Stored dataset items
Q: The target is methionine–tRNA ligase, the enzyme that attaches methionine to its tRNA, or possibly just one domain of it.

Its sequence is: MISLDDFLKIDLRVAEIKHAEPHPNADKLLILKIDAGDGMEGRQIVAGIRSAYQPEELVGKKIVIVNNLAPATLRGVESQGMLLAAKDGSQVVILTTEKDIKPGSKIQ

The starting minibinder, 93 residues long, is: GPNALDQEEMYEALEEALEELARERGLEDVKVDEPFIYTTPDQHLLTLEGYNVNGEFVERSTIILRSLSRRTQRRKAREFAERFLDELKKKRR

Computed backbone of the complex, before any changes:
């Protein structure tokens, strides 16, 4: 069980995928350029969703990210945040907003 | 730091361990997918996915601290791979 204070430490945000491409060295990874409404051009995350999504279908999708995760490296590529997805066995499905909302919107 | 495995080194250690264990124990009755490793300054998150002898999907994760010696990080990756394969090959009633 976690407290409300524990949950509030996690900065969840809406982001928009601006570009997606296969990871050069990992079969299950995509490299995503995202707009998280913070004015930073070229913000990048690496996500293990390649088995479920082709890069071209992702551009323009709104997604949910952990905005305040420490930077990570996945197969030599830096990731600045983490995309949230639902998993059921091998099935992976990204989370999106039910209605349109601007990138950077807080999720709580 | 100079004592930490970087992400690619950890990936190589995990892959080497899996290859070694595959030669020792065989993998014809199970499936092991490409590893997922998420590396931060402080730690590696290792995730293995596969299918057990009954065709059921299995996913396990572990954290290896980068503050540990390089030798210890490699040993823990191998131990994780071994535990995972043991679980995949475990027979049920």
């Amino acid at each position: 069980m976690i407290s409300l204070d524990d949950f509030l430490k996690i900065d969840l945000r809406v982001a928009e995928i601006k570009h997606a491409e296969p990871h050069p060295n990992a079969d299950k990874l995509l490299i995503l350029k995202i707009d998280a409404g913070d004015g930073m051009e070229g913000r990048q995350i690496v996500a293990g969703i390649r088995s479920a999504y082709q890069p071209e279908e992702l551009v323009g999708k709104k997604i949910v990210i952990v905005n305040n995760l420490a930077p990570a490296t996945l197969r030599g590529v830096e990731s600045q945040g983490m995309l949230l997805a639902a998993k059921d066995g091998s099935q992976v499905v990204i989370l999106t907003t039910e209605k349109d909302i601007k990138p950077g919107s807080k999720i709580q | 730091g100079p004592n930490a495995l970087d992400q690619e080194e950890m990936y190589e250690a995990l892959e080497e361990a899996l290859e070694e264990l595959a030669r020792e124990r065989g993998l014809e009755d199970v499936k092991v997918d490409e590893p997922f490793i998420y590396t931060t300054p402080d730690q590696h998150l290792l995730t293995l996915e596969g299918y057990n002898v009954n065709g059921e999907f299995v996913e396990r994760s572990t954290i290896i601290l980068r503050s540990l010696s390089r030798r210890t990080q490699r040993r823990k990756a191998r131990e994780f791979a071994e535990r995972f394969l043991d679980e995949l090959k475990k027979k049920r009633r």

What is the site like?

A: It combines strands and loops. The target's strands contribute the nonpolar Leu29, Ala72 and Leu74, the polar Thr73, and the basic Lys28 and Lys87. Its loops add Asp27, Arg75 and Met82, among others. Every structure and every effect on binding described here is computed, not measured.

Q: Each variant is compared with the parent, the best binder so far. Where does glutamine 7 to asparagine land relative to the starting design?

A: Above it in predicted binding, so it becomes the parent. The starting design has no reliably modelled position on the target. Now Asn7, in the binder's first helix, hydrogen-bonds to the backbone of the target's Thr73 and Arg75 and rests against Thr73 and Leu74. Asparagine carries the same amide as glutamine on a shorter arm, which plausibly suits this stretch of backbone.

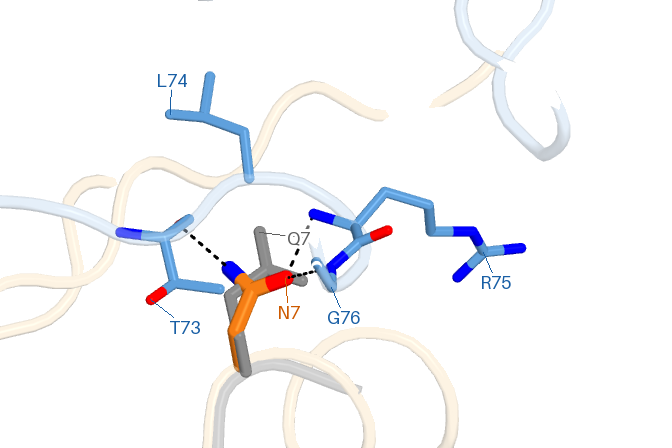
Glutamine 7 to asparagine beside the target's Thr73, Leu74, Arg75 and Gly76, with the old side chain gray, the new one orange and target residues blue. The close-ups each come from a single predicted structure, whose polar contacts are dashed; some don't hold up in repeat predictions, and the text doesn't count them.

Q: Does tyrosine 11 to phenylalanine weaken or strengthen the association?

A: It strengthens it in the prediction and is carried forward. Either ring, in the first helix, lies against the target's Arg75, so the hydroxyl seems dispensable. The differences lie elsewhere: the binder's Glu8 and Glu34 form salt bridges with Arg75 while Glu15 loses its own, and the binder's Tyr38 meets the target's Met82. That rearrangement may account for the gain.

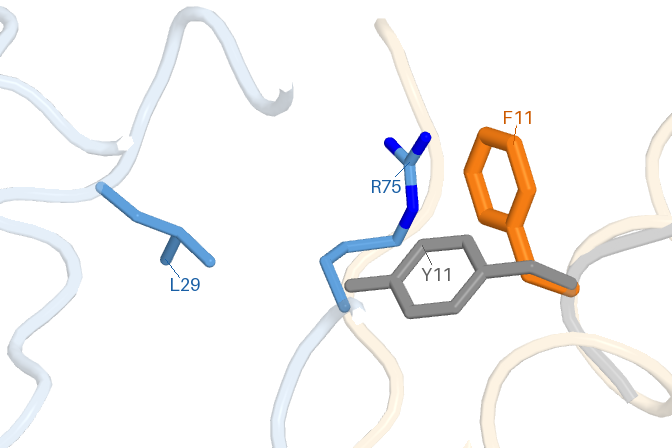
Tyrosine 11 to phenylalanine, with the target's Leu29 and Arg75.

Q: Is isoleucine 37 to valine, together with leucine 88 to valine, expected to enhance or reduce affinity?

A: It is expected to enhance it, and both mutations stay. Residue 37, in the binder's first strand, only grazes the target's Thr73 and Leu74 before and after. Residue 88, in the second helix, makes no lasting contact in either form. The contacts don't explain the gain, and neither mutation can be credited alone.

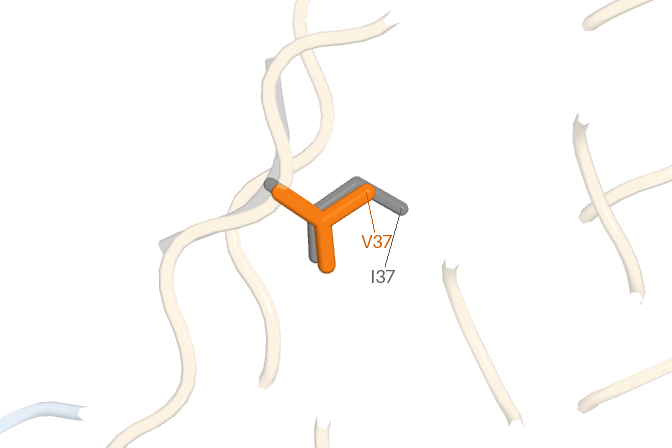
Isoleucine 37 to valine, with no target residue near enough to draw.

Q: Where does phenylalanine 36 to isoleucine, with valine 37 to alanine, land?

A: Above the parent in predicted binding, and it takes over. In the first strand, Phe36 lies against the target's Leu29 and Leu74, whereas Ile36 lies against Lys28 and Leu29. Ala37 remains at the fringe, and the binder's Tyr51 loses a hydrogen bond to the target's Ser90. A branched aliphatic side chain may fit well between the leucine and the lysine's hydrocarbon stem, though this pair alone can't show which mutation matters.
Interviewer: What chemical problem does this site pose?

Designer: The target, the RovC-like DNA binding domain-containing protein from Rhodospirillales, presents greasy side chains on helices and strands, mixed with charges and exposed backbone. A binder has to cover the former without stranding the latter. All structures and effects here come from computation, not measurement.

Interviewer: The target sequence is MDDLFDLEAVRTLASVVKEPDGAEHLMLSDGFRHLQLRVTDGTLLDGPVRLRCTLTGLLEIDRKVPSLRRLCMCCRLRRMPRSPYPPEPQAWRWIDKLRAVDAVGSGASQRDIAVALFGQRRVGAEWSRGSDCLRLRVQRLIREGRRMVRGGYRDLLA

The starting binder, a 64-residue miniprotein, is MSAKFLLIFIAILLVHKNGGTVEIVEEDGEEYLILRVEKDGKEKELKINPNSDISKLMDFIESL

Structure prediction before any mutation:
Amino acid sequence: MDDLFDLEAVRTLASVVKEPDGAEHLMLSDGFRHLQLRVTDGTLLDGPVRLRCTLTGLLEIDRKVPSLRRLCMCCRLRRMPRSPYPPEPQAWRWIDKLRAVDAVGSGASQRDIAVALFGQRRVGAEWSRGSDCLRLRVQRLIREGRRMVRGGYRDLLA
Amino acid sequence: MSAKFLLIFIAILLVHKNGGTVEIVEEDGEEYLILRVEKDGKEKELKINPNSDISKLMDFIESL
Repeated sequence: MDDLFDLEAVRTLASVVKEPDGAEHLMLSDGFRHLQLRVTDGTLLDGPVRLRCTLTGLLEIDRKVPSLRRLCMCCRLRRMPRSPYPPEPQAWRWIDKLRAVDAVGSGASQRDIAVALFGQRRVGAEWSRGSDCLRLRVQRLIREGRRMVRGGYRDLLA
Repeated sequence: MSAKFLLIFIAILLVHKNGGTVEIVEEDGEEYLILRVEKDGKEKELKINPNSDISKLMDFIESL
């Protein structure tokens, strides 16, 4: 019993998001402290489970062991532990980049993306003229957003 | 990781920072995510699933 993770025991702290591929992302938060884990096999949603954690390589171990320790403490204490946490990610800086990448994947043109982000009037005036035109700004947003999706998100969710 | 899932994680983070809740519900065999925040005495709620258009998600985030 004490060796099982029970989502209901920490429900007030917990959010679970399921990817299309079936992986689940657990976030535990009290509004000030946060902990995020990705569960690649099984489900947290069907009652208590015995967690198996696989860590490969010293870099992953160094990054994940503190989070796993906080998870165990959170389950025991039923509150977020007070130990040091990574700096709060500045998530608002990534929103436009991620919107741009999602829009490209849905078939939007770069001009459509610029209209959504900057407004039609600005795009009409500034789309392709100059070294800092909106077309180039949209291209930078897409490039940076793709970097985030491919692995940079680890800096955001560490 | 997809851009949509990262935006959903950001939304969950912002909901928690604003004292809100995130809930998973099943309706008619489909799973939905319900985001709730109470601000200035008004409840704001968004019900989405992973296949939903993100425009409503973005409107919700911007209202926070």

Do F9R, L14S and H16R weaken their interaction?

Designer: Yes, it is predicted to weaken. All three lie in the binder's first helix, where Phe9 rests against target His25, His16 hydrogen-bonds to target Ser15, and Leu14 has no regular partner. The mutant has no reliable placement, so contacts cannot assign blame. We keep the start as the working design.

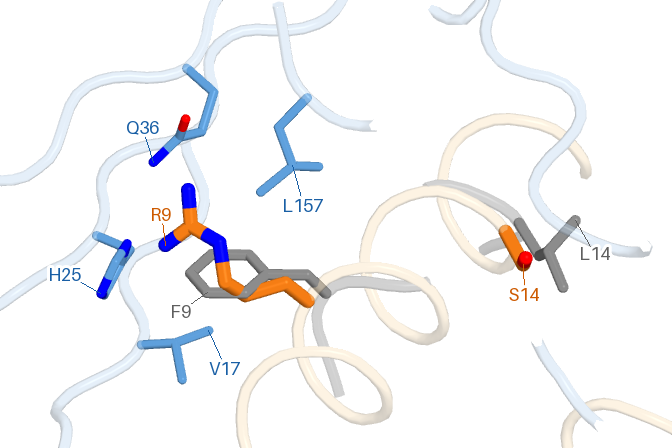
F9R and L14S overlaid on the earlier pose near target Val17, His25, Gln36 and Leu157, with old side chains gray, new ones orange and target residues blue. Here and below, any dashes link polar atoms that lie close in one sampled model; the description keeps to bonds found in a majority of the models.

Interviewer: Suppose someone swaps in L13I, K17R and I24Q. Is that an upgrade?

### Goal of the exercise
How many lines of the records contain the string "gray"? Respond with the number alone.

### Expected output
2